If inflation doesn’t increase, then the FED will find itself in an embarrassing situation; they will have to backtrack on the rate hike and perhaps even reintroduce Quantitative Easing.  That would be a not-too-subtle admission that FED monetary policy alone has been unable to nurse the economy back to health

One glance at the graph below and it should be obvious why we don't have inflation; money is not moving.

Fiscal policy has been absent for the most part, and in its place we’ve had a big dose of wishful thinking with the expectation that low interest rates would encourage corporate America to invest and rescue the economy.  That, of course, has not happened.  Corporations have not made the required investments in education, healthcare, transportation, and civil engineering projects that would lay the foundation for a vibrant economy. 

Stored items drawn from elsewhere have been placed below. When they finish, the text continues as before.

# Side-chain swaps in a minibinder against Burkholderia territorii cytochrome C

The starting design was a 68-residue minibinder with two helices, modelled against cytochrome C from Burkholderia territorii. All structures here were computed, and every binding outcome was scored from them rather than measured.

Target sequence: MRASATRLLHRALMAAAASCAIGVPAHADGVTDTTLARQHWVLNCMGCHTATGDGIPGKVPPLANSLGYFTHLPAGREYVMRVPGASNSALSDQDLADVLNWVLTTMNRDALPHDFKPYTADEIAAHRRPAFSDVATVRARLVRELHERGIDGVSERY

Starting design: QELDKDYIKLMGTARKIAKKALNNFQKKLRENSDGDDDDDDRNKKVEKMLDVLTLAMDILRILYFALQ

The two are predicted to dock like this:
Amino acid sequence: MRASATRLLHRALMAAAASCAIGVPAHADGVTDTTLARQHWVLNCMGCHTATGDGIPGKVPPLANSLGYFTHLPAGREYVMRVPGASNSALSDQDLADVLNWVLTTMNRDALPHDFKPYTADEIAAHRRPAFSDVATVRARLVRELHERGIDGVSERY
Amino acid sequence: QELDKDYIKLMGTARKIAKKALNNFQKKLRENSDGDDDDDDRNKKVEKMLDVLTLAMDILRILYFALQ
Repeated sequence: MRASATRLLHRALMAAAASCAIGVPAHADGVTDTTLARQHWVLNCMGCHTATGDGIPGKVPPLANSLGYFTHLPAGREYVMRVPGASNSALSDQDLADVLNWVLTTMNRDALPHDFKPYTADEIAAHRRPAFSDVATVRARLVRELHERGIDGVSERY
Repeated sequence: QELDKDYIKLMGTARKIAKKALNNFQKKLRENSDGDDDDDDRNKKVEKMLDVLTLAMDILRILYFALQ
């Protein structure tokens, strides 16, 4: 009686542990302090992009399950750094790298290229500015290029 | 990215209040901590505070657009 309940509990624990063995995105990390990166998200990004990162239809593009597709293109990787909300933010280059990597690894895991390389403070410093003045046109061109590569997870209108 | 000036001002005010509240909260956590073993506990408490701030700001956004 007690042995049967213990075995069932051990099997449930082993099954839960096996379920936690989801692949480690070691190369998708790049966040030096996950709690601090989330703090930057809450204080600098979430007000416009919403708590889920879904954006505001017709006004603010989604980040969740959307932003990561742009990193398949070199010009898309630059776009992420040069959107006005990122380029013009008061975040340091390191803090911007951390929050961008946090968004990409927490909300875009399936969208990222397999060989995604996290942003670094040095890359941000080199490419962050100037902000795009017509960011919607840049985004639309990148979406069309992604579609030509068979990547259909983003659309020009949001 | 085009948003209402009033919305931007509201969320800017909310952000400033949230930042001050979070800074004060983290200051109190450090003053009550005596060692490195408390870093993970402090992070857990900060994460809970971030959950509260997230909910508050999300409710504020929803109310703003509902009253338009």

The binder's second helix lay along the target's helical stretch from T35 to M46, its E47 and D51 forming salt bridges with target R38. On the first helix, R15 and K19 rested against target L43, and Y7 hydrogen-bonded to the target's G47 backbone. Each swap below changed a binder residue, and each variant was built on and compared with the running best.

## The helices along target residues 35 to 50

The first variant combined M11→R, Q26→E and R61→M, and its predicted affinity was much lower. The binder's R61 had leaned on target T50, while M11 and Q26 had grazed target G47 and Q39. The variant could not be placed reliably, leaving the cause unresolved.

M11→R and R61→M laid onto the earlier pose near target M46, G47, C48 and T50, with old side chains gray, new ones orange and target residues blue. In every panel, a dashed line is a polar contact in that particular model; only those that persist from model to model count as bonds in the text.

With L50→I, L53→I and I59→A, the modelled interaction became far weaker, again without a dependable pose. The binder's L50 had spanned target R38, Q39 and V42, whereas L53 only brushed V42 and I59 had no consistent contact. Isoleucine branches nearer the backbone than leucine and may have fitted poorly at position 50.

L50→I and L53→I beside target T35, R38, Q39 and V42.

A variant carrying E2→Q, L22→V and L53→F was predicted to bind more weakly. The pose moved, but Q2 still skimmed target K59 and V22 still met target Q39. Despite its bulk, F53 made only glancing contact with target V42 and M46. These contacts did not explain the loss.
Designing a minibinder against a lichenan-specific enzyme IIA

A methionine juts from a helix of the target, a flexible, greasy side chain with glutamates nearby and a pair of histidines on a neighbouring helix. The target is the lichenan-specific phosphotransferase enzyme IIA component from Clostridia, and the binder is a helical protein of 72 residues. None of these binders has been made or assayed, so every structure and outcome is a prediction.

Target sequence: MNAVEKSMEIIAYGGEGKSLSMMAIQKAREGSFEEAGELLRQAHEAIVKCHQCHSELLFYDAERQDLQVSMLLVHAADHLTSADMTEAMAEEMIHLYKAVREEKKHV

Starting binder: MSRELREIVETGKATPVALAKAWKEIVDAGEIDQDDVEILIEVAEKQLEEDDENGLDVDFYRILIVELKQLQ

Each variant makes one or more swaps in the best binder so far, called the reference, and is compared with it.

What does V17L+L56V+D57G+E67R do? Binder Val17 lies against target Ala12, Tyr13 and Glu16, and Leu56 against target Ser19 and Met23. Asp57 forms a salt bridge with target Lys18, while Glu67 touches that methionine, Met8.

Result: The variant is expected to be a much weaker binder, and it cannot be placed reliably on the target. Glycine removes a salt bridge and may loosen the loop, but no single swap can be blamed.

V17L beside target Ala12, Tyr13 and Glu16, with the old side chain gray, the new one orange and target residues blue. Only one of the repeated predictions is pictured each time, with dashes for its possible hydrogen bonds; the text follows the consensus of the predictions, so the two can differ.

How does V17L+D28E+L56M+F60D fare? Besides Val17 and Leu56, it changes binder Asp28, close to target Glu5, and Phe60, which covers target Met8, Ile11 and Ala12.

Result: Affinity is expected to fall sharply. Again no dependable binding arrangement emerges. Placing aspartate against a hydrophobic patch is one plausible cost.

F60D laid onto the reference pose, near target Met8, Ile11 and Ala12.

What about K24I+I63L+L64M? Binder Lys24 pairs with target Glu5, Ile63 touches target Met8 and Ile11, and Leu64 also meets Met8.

The only entity capable of investing in this infrastructure is the Government, and since it has spent all of its allowance on bailing out the banksters, and since they are politically unable to increase taxation, the investments have not materialized.  2016, being an election year, may bring some badly needed fiscal spending.  We are hoping.

As far as gold is concerned, the reduced expectations of further rate hikes has helped stall the fall in prices.  Our Price Modelling System has moved from negative to neutral on gold so we will continue to watch from the bench.

The S&P 500 finished the year essentially flat (-0.6%), while our portfolio was up 17.6%.  We are proud to report that we had 29 winning trades out of 31, that is a 94% success rate.

Our System continues to register a neutral reading on the S&P 500, so we will continue to hold our long positions and study what happens during the first week of trading in the new year.

We wish our subscribers a very happy, healthy, and wealthy New Year!